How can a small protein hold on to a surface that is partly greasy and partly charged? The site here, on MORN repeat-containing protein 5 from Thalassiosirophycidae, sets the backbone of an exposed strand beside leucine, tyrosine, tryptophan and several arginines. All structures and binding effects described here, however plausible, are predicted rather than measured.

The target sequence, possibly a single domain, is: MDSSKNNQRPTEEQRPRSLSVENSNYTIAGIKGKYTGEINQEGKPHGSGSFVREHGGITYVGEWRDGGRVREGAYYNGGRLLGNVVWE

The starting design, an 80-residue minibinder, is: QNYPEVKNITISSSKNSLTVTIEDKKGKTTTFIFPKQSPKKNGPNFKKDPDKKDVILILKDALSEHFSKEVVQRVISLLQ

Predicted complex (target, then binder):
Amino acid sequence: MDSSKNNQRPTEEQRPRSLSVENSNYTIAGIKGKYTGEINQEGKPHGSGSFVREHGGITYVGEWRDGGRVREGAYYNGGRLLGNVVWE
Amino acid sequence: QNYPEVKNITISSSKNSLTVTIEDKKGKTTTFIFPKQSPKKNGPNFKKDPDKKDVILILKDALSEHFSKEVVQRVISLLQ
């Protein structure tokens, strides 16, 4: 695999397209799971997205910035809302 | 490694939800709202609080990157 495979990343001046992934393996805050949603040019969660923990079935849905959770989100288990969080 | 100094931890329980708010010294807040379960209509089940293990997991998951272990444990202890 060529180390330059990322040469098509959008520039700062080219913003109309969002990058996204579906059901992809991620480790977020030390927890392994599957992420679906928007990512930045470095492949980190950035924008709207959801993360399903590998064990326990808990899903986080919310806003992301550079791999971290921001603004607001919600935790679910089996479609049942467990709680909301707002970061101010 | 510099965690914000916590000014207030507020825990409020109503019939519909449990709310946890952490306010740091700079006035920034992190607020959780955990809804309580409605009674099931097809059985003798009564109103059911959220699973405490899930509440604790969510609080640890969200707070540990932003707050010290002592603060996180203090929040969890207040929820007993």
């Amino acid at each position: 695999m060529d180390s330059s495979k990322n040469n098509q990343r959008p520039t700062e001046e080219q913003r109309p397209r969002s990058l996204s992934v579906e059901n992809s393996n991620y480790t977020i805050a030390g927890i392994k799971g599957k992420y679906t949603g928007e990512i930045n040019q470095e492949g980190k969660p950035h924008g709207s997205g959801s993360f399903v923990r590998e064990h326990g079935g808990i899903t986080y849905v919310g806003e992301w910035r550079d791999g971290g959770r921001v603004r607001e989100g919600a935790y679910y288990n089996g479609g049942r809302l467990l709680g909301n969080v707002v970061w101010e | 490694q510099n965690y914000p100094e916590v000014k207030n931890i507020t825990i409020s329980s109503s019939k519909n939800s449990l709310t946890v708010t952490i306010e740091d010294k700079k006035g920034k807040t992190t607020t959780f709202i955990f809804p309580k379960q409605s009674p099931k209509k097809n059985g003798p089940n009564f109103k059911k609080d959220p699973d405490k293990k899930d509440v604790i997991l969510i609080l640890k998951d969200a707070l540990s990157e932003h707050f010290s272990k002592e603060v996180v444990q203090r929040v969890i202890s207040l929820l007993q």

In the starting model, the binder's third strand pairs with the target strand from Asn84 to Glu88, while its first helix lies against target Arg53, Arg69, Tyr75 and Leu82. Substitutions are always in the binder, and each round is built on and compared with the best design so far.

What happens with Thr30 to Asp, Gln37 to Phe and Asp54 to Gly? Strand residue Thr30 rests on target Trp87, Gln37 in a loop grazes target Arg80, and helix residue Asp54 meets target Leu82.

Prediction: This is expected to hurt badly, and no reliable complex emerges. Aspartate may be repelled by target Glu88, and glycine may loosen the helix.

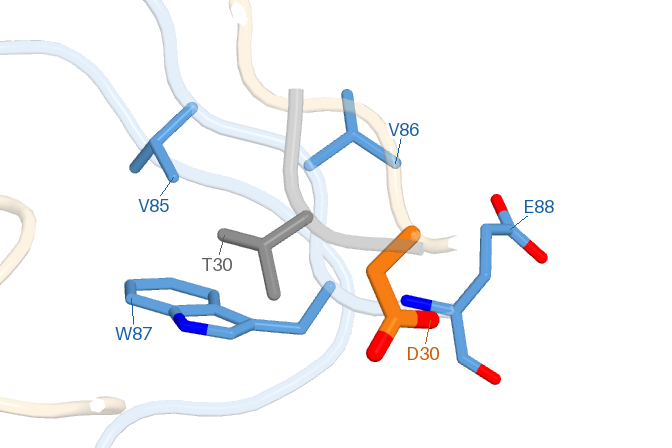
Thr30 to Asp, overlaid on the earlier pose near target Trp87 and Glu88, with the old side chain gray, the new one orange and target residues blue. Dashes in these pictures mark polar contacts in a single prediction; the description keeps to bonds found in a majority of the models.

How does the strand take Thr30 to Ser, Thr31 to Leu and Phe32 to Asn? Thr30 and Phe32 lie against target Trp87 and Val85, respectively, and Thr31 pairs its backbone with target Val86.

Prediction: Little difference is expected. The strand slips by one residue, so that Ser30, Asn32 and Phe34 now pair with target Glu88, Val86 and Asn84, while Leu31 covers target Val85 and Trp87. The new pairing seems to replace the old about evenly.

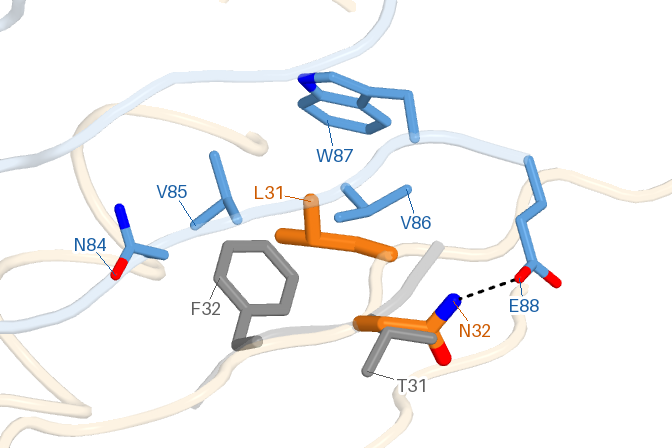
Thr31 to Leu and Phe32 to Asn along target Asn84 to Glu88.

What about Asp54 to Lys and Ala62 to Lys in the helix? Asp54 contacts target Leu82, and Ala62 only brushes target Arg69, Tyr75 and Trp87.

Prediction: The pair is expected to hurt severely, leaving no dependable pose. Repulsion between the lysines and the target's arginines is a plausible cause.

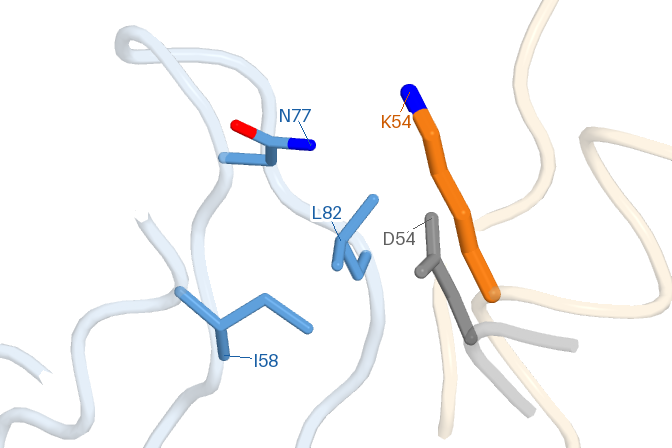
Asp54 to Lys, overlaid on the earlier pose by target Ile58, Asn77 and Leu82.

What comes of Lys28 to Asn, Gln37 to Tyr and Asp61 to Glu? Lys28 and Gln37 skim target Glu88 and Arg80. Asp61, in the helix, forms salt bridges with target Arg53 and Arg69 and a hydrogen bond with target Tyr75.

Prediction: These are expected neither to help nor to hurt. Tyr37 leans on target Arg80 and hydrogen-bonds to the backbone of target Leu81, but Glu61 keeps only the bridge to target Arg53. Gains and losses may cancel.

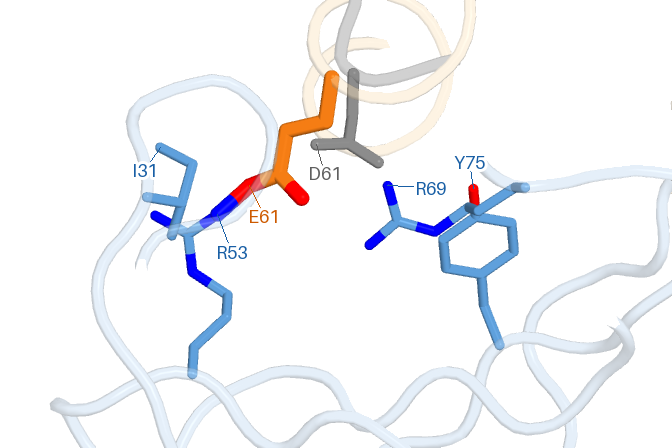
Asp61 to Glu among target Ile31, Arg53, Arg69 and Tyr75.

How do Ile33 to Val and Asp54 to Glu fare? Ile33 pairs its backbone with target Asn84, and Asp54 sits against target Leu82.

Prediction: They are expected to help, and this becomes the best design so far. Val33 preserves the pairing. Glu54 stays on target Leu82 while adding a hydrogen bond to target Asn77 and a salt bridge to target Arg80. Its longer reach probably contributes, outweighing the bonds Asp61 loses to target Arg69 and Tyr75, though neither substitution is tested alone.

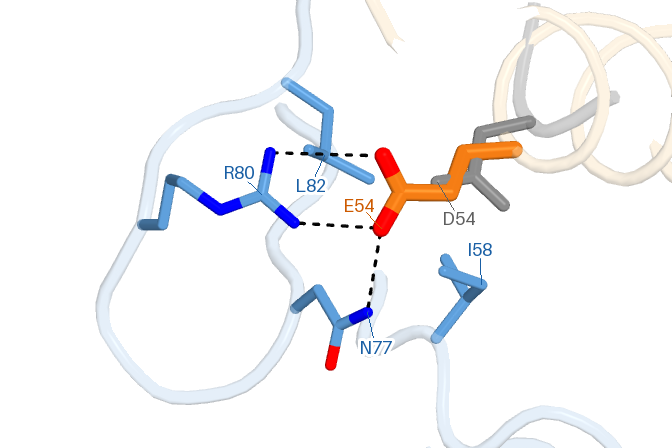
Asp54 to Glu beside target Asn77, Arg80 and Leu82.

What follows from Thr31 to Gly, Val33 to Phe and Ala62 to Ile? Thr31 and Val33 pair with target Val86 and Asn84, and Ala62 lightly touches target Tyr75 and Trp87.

================

> _Exercise requirements_: Pictures in the entries do not go into the copy. Print only the lines starting at the one containing "Prediction: Little difference" and ending at the one containing "What comes of", exactly as they appear.

> _Solution_:
Prediction: Little difference is expected. The strand slips by one residue, so that Ser30, Asn32 and Phe34 now pair with target Glu88, Val86 and Asn84, while Leu31 covers target Val85 and Trp87. The new pairing seems to replace the old about evenly.

Thr31 to Leu and Phe32 to Asn along target Asn84 to Glu88.

What about Asp54 to Lys and Ala62 to Lys in the helix? Asp54 contacts target Leu82, and Ala62 only brushes target Arg69, Tyr75 and Trp87.

Prediction: The pair is expected to hurt severely, leaving no dependable pose. Repulsion between the lysines and the target's arginines is a plausible cause.

Asp54 to Lys, overlaid on the earlier pose by target Ile58, Asn77 and Leu82.

What comes of Lys28 to Asn, Gln37 to Tyr and Asp61 to Glu? Lys28 and Gln37 skim target Glu88 and Arg80. Asp61, in the helix, forms salt bridges with target Arg53 and Arg69 and a hydrogen bond with target Tyr75.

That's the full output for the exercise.